Er war vor Erschöpfung benommen, und seine Lippen waren aufgesprungen. Ein Hustenanfall nach dem anderen schüttelte seinen geschwächten Körper. Obwohl die Sonne eben erst aufgegangen war, brannte sie heiß auf ihn nieder. Seine Haut fühlte sich heiß und trocken an.
Irgend etwas stimmte nicht. Dieser Gedanke drängte sich ihm immer wieder auf, bis er sich schließlich damit befaßte. Er drehte und wendete ihn nach allen Seiten. Was war nicht in Ordnung? Seine körperliche Verfassung.
Lungenentzündung. Die Symptome waren alle da.
Seine ausgetrockneten Lippen sprangen auf, als er grimmig lächelte, so daß ihm Blut über das Kinn lief. Nachdem er die gefährlichsten Raubtiere auf Pyrrus zu besiegen gelernt hatte, war er schließlich den kleinsten unter ihnen zum Opfer gefallen. Aber so schnell gab er nicht auf. Er rollte den linken Ärmel nach oben und drückte den Medikasten gegen den bloßen Arm. Das Gerät summte kurz, dann leuchtete eine rote Lampe auf. Jason konnte sich im Augenblick nicht mehr daran erinnern, was die Lampe zu bedeuten hatte. Dann hielt er den Kasten in die Höhe und sah, daß eine der Nadeln aus ihrer Halterung hervorragte. Natürlich. Das in der Ampulle enthaltene Mittel war aufgebraucht. Der Medikasten mußte wieder gefüllt werden.
Jason warf das Gerät fluchend von sich. Es fiel klatschend in eine Pfütze und verschwand. Das war das Ende aller Medizinen, das Ende des Medikastens — und Jason dinAlts Ende. Der einsame Kämpfer gegen die Gefahren eines todbringenden Planeten. Der mutige Fremde, der es mit allen Pyrranern aufnehmen konnte. Dabei hatte er nicht einmal zwanzig Stunden lang durchhalten können.
Hinter seinem Rücken ertönte plötzlich ein verhaltenes Knurren. Jason warf sich herum und schoß im gleichen Augenblick.

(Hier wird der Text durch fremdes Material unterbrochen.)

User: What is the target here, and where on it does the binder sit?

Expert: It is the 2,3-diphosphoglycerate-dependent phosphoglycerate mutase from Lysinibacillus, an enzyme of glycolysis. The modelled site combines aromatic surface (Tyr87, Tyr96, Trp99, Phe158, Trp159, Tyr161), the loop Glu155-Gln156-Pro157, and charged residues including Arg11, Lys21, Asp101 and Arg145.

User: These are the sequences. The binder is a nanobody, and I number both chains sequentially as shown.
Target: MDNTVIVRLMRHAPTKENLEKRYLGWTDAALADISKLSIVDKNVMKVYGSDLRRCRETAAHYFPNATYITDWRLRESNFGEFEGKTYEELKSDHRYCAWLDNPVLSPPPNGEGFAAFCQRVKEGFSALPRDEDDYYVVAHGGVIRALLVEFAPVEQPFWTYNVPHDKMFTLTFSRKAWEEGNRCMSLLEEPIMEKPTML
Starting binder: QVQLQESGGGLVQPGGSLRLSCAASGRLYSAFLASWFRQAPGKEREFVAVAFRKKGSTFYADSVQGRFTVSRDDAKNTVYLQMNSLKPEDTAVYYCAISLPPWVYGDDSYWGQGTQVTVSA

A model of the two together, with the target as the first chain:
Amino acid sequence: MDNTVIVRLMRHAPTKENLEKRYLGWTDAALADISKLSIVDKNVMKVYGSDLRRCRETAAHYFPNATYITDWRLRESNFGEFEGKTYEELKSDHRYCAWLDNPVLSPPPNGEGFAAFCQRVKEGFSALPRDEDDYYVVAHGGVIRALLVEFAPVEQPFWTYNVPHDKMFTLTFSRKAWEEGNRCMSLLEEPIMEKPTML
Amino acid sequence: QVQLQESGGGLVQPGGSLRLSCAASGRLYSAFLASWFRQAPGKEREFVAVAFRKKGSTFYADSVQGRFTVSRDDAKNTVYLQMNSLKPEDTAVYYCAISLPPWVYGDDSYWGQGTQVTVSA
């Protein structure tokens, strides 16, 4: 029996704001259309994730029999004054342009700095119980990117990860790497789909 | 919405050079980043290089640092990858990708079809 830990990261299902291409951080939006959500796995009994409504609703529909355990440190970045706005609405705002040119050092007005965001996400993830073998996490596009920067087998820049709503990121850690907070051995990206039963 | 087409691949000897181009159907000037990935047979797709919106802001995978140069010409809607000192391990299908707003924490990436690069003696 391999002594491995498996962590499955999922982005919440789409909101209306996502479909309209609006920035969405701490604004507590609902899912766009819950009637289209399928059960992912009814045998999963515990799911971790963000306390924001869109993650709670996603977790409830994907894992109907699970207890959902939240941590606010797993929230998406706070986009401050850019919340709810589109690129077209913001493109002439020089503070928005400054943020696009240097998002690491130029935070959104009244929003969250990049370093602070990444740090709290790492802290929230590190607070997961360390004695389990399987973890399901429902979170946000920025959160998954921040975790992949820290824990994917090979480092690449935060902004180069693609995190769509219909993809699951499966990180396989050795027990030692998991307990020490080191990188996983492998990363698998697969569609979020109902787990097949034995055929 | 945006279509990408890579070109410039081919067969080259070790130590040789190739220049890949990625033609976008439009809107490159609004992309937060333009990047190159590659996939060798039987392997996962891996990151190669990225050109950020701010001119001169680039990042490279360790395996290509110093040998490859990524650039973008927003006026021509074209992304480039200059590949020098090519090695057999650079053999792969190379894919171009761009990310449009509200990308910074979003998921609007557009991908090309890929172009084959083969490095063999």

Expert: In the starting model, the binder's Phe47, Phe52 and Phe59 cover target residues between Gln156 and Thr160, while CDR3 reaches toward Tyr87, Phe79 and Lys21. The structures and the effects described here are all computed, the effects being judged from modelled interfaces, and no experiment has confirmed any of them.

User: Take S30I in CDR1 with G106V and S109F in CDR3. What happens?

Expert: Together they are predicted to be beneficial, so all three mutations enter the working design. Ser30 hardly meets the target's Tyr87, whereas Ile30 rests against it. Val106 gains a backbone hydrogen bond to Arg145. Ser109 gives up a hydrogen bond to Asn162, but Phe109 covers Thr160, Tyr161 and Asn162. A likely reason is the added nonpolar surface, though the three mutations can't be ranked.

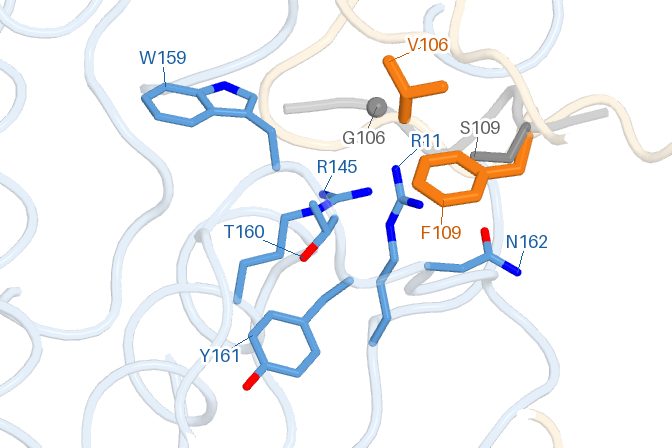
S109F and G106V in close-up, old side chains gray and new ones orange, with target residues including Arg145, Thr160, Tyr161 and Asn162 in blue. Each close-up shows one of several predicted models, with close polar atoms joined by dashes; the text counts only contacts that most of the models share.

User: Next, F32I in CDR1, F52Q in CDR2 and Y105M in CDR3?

Die Gefahr war vorüber, bevor er sie richtig wahrgenommen hatte. Er starrte die häßliche Bestie an, die nur einen Meter von ihm entfernt verendet war, und erkannte, daß er eine gute Ausbildung genossen hatte.
Das Tier schien mit den Hunden verwandt zu sein, die er bei den Wilden gesehen hatte. Etwa so, wie ein Wolf mit Hunden verwandt ist. Jason fragte sich, ob dieser Vergleich auch auf andere Punkte zutraf. Jagten diese Tiere ebenfalls in Rudeln?
Bei diesem Gedanken sah er auf — keine Sekunde zu früh. Die großen Bestien schlichen von allen Seiten näher heran. Als er zwei erschossen hatte, knurrten die übrigen wütend und zogen sich in den Wald zurück. Aber sie flohen nicht. Der Tod der anderen schien sie nicht zu erschrecken, sondern nur in noch größere Wut zu versetzen.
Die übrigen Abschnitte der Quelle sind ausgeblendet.